Amazon S3 provides eventual consistency for some operations, so it is possible that new data will not be available immediately after the upload, which could result in an incomplete data load or loading stale data. COPY operations where the cluster and the bucket are in different regions are eventually consistent. All regions provide read-after-write consistency for uploads of new objects with unique object keys. For more information about data consistency, see Amazon S3 Data Consistency Model in the Amazon Simple Storage Service Developer Guide.

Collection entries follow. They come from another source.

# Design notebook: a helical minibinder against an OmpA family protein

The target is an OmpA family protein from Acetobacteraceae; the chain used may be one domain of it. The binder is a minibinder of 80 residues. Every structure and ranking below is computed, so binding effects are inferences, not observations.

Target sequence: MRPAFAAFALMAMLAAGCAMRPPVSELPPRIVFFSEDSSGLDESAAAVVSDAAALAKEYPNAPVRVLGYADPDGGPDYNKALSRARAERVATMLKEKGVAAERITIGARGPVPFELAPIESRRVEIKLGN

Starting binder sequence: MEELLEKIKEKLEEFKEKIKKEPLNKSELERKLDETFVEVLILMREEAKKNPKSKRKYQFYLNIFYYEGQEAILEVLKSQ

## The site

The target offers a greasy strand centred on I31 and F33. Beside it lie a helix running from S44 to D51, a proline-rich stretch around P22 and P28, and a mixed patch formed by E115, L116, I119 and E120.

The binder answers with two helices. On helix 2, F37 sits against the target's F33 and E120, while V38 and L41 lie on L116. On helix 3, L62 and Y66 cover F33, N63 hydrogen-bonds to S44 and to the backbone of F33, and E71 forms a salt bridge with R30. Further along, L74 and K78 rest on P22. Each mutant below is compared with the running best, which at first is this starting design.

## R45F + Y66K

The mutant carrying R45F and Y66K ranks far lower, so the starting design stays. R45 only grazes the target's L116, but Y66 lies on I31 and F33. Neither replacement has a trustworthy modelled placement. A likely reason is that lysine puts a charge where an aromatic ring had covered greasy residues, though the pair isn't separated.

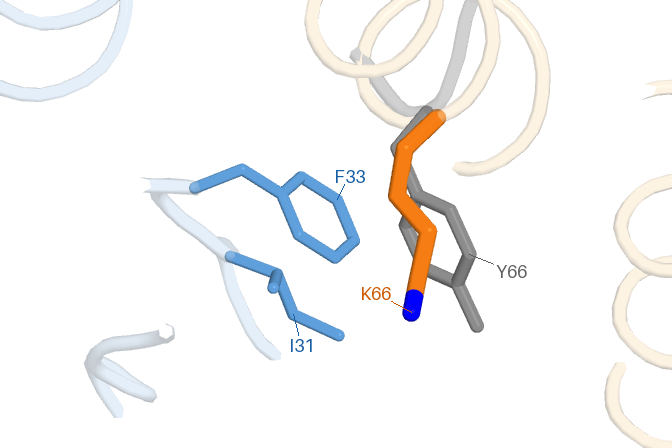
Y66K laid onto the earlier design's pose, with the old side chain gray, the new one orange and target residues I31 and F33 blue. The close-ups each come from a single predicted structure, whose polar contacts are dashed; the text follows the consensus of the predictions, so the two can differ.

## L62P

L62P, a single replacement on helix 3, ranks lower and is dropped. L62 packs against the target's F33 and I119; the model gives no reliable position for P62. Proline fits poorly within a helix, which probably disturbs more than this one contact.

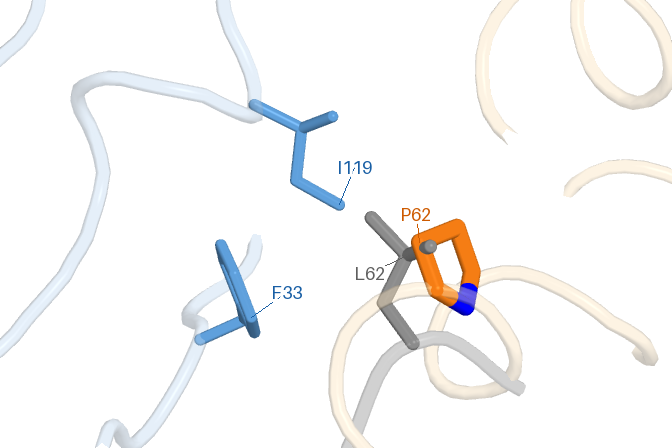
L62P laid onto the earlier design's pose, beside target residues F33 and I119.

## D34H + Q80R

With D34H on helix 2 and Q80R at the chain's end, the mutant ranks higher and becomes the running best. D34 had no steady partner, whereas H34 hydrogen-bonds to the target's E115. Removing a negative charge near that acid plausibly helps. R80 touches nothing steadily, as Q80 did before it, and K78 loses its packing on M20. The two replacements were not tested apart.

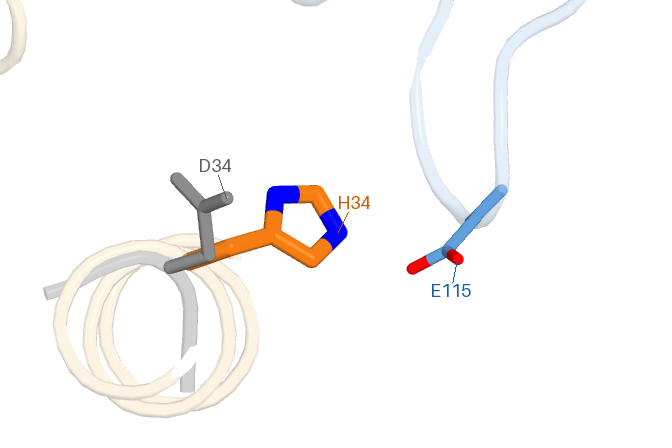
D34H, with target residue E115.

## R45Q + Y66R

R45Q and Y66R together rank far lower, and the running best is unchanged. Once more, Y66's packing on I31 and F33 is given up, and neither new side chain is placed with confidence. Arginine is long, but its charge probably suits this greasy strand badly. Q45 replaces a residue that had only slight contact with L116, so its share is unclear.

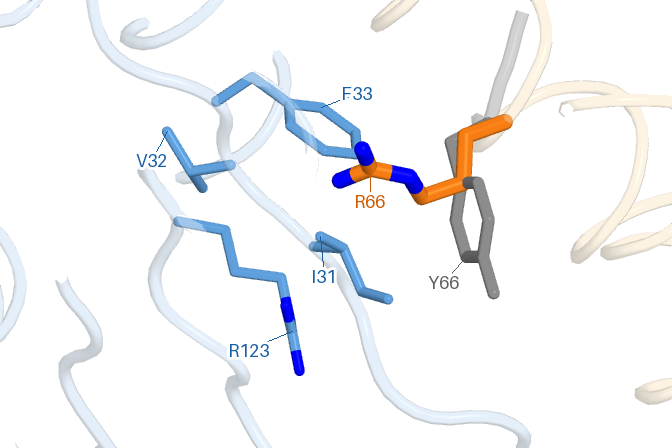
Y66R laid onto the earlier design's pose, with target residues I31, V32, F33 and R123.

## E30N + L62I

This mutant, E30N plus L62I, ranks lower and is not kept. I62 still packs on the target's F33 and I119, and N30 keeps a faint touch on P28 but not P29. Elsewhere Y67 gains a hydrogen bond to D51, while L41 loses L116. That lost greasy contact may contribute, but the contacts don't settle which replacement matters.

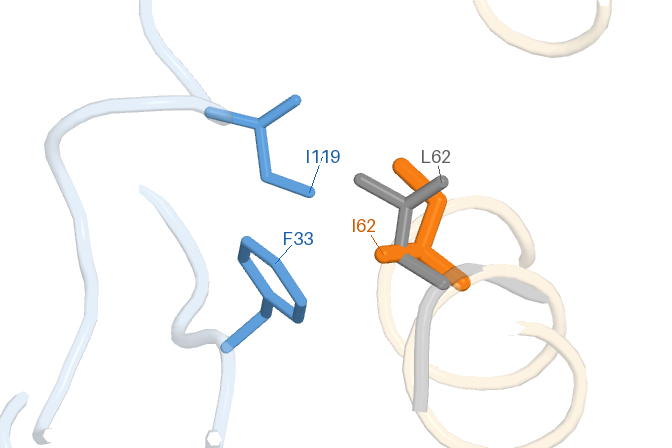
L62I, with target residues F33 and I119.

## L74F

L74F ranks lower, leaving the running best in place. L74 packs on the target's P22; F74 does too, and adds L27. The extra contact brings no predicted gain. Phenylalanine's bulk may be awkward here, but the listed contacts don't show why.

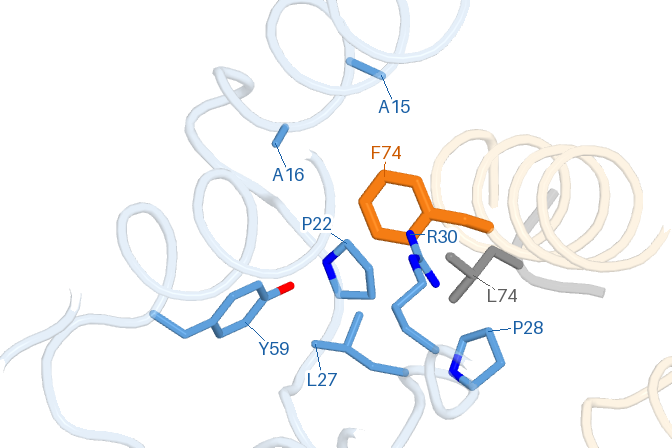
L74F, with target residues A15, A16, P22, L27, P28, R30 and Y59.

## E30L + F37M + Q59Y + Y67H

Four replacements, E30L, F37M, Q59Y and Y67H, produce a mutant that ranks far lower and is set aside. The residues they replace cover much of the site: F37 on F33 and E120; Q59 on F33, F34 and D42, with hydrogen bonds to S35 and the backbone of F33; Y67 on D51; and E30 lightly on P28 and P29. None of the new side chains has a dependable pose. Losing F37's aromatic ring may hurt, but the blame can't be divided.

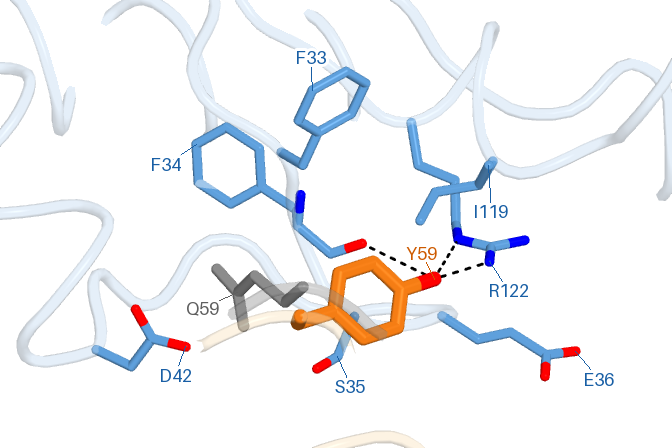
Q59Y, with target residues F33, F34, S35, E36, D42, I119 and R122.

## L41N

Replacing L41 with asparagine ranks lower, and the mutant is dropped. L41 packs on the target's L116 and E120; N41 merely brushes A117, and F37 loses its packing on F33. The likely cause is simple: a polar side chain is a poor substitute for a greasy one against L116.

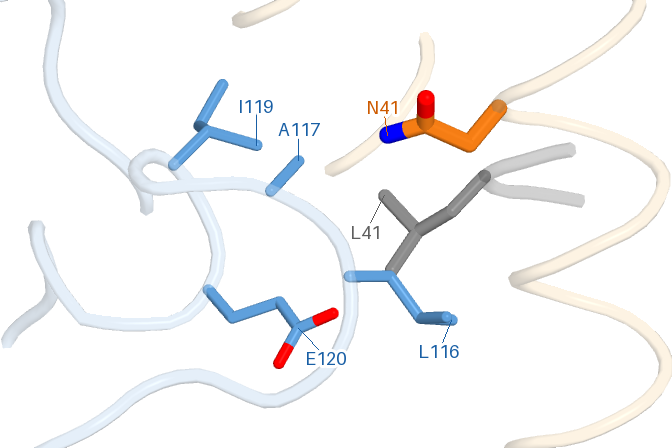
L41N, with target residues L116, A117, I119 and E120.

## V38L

This means that in certain cases copying from cache to store can fail if it happens immediately after uploading to cache. If you start noticing these errors, and you’re using backgrounding
plugin, you can tell your backgrounding library to perform the job with a delay:
Shrine.plugin :backgrounding Shrine::Attacher.promote_block do # tells a Sidekiq worker to perform in 3 seconds PromoteJob.perform_in(3, self.class.name, record.class.name, record.id, name, file_data) end
Checksums¶ ↑
You can have AWS S3 verify the integrity of the uploaded data by including a checksum generated on the client side in the upload request. For that we’ll need to include the checksum in the presign request, which we can pass in via the checksum
query parameter. The :content_md5
parameter is not supported in POST presigns, so for this we’ll need to switch to PUT.
Shrine.plugin :presign_endpoint, presign_options: -> (request) do { method: :put, content_md5: request.params["checksum"], } end
See this walkthrough for a complete JavaScript implementation of checksums.
Note that PUT presigns don’t support the :content_length_range
option, but they support :content_length
instead. So, if you want to limit the upload size during direct uploads, you can pass an additional size
query parameter to the presign request on the client side, and require it when generating presign options:
Shrine.plugin :presign_endpoint, presign_options: -> (request) do { method: :put, content_length: request.params.fetch("size"), content_md5: request.params["checksum"], } end
Testing¶ ↑
To avoid network requests in your test and development environment, you can use Minio. Minio is an open source object storage server with AWS S3 compatible API which you can run locally. See how to set it up in the Testing guide.